Problem to solve: All lines in the records below from the line with "Structural biologist: No, the" through the line with "Biochemist: Gly77, near" are to be given again exactly, both ends included; the pictures are to be left out.

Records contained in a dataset

*** Begin section ***

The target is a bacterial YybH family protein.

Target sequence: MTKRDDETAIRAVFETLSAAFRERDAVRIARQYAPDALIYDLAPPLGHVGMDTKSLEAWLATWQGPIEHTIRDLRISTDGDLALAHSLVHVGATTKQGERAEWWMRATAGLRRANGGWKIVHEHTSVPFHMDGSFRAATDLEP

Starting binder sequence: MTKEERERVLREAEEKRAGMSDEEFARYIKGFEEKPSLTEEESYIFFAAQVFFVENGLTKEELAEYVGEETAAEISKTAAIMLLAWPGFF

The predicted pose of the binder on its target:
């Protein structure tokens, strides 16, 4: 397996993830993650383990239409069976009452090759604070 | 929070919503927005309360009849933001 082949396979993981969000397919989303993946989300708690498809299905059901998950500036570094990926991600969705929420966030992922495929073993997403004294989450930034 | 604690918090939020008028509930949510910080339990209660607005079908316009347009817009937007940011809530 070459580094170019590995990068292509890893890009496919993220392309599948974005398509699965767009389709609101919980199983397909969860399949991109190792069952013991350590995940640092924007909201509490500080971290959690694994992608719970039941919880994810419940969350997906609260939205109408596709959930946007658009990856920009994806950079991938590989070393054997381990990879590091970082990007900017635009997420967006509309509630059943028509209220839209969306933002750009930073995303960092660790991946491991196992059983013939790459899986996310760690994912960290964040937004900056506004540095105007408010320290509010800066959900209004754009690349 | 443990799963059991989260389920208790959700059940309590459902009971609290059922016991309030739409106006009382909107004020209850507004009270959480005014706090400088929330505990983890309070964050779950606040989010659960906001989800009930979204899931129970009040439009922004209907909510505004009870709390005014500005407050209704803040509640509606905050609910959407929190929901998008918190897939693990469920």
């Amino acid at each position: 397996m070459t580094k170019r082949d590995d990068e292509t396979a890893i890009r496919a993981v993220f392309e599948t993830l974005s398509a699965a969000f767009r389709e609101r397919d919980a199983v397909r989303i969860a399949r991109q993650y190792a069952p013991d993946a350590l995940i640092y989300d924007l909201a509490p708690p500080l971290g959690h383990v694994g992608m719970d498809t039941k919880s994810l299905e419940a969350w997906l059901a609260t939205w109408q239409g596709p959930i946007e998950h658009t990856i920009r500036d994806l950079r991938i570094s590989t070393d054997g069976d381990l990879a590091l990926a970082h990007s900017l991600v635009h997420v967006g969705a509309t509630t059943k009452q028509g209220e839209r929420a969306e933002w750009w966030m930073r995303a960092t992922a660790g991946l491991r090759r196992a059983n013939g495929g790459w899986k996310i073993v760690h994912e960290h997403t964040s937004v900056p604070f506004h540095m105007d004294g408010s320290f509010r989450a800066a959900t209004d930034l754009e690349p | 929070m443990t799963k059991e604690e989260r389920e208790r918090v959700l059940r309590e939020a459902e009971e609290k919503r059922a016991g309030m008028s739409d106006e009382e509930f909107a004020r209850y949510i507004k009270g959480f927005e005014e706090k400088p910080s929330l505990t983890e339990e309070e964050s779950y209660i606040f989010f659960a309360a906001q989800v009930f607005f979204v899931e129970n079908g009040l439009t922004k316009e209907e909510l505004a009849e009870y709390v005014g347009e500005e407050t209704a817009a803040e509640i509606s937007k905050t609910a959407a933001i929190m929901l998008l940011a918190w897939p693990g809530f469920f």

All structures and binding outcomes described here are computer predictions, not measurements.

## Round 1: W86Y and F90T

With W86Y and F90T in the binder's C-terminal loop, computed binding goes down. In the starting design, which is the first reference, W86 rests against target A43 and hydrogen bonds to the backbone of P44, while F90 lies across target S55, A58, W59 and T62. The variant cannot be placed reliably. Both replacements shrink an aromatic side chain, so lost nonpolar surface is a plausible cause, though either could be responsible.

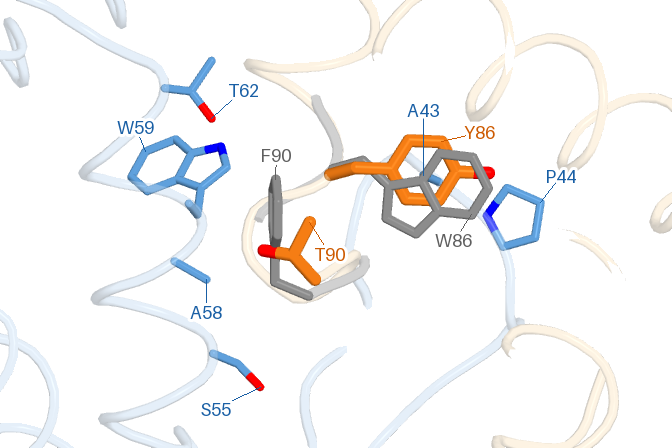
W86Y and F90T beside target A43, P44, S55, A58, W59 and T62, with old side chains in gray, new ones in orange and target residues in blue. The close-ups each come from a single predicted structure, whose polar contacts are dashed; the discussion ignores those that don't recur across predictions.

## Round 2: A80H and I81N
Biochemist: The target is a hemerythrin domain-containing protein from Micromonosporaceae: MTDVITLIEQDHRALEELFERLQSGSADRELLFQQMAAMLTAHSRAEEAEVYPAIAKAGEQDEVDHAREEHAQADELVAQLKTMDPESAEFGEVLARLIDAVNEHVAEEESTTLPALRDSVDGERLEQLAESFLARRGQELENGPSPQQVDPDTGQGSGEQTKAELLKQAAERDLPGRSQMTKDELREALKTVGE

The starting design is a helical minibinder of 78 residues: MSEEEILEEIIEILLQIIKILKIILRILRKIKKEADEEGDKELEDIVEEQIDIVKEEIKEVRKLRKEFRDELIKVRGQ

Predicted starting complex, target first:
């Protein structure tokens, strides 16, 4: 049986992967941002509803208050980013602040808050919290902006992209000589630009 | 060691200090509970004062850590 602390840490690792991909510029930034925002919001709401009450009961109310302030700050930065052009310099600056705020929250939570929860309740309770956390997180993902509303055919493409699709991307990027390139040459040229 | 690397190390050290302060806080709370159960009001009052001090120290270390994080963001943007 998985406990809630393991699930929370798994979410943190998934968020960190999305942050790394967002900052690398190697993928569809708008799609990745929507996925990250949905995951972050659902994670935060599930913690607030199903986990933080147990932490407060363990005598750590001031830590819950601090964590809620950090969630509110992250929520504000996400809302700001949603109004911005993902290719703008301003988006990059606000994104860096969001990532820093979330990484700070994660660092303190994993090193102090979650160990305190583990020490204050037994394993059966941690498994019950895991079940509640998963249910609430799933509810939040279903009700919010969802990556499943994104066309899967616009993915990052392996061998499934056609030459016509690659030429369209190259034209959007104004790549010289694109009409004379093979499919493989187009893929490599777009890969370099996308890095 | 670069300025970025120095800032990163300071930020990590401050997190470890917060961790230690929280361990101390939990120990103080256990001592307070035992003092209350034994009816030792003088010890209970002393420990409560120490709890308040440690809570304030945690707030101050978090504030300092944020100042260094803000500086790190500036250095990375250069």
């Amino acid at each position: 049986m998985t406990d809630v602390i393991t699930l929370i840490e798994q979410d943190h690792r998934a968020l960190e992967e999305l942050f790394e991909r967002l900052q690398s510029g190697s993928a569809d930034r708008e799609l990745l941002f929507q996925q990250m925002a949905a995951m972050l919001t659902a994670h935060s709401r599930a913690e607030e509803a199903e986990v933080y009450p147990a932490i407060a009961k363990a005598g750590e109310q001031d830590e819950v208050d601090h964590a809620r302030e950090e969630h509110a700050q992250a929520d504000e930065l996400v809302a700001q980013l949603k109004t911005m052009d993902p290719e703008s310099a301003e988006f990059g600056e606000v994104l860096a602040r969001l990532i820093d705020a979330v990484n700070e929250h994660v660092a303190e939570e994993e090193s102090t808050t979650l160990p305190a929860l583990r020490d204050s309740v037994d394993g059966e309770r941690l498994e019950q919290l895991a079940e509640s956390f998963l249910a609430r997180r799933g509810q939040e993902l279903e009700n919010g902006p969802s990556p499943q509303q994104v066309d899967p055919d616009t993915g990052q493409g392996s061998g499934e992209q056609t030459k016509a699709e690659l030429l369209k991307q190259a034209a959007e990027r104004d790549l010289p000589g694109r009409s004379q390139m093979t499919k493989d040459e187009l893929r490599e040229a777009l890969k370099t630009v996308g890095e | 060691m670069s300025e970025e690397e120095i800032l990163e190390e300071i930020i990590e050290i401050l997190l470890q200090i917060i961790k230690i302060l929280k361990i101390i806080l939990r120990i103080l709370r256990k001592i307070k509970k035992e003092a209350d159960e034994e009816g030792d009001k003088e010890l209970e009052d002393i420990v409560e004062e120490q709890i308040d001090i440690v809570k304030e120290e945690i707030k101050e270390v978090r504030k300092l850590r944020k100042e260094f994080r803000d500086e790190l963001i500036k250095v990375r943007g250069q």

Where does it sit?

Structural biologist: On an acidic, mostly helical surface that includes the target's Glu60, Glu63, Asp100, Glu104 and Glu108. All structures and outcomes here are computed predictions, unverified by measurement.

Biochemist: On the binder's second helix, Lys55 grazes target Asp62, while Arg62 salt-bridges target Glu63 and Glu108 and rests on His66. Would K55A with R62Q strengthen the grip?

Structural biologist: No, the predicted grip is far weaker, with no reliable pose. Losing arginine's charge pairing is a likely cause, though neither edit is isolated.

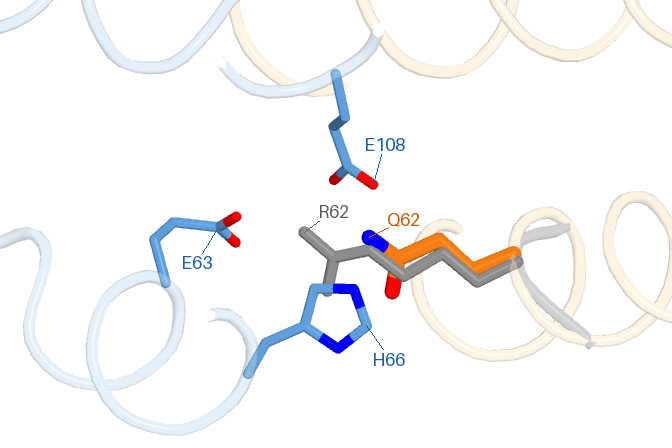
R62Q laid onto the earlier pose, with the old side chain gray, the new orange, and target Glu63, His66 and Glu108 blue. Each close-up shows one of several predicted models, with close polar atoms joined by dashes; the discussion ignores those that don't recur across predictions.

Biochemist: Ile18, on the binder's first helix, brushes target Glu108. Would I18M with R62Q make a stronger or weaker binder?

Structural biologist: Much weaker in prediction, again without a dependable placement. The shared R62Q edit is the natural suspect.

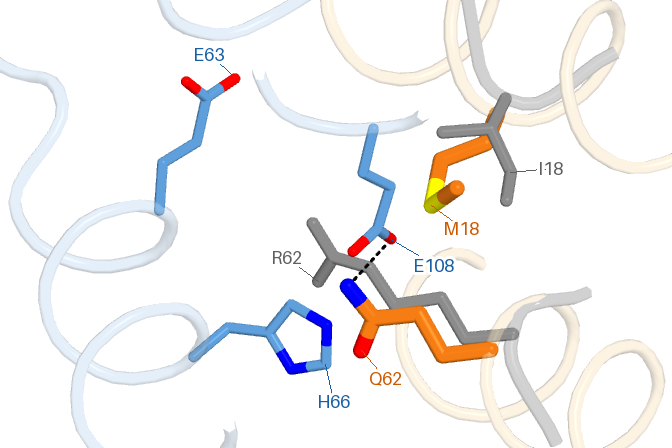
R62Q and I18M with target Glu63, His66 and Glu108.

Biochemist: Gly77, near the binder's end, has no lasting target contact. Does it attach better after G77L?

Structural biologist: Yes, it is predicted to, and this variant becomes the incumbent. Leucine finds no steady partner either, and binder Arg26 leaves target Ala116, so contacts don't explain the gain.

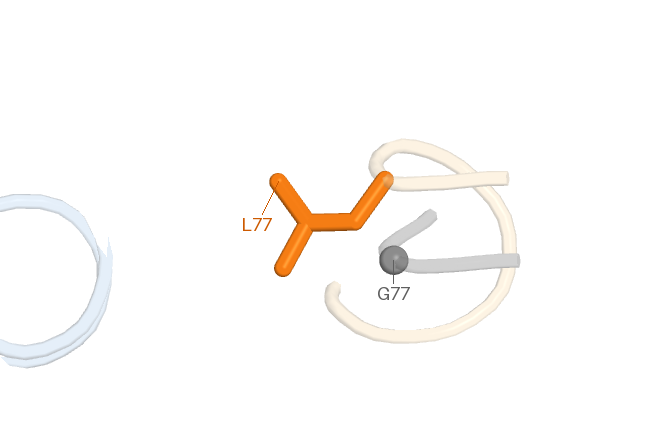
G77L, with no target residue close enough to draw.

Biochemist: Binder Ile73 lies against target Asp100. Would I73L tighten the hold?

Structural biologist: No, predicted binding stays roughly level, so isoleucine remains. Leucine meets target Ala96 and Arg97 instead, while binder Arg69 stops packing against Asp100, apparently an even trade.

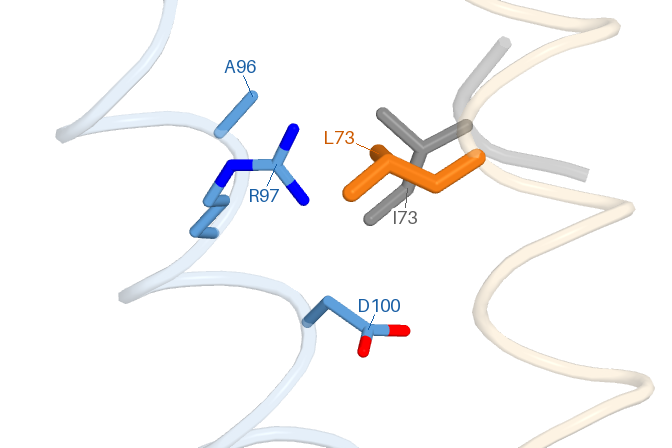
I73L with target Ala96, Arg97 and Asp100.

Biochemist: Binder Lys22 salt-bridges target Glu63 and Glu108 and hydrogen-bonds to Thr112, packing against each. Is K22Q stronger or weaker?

*** End section ***

Reply to the task:
Structural biologist: No, the predicted grip is far weaker, with no reliable pose. Losing arginine's charge pairing is a likely cause, though neither edit is isolated.

R62Q laid onto the earlier pose, with the old side chain gray, the new orange, and target Glu63, His66 and Glu108 blue. Each close-up shows one of several predicted models, with close polar atoms joined by dashes; the discussion ignores those that don't recur across predictions.

Biochemist: Ile18, on the binder's first helix, brushes target Glu108. Would I18M with R62Q make a stronger or weaker binder?

Structural biologist: Much weaker in prediction, again without a dependable placement. The shared R62Q edit is the natural suspect.

R62Q and I18M with target Glu63, His66 and Glu108.

Biochemist: Gly77, near the binder's end, has no lasting target contact. Does it attach better after G77L?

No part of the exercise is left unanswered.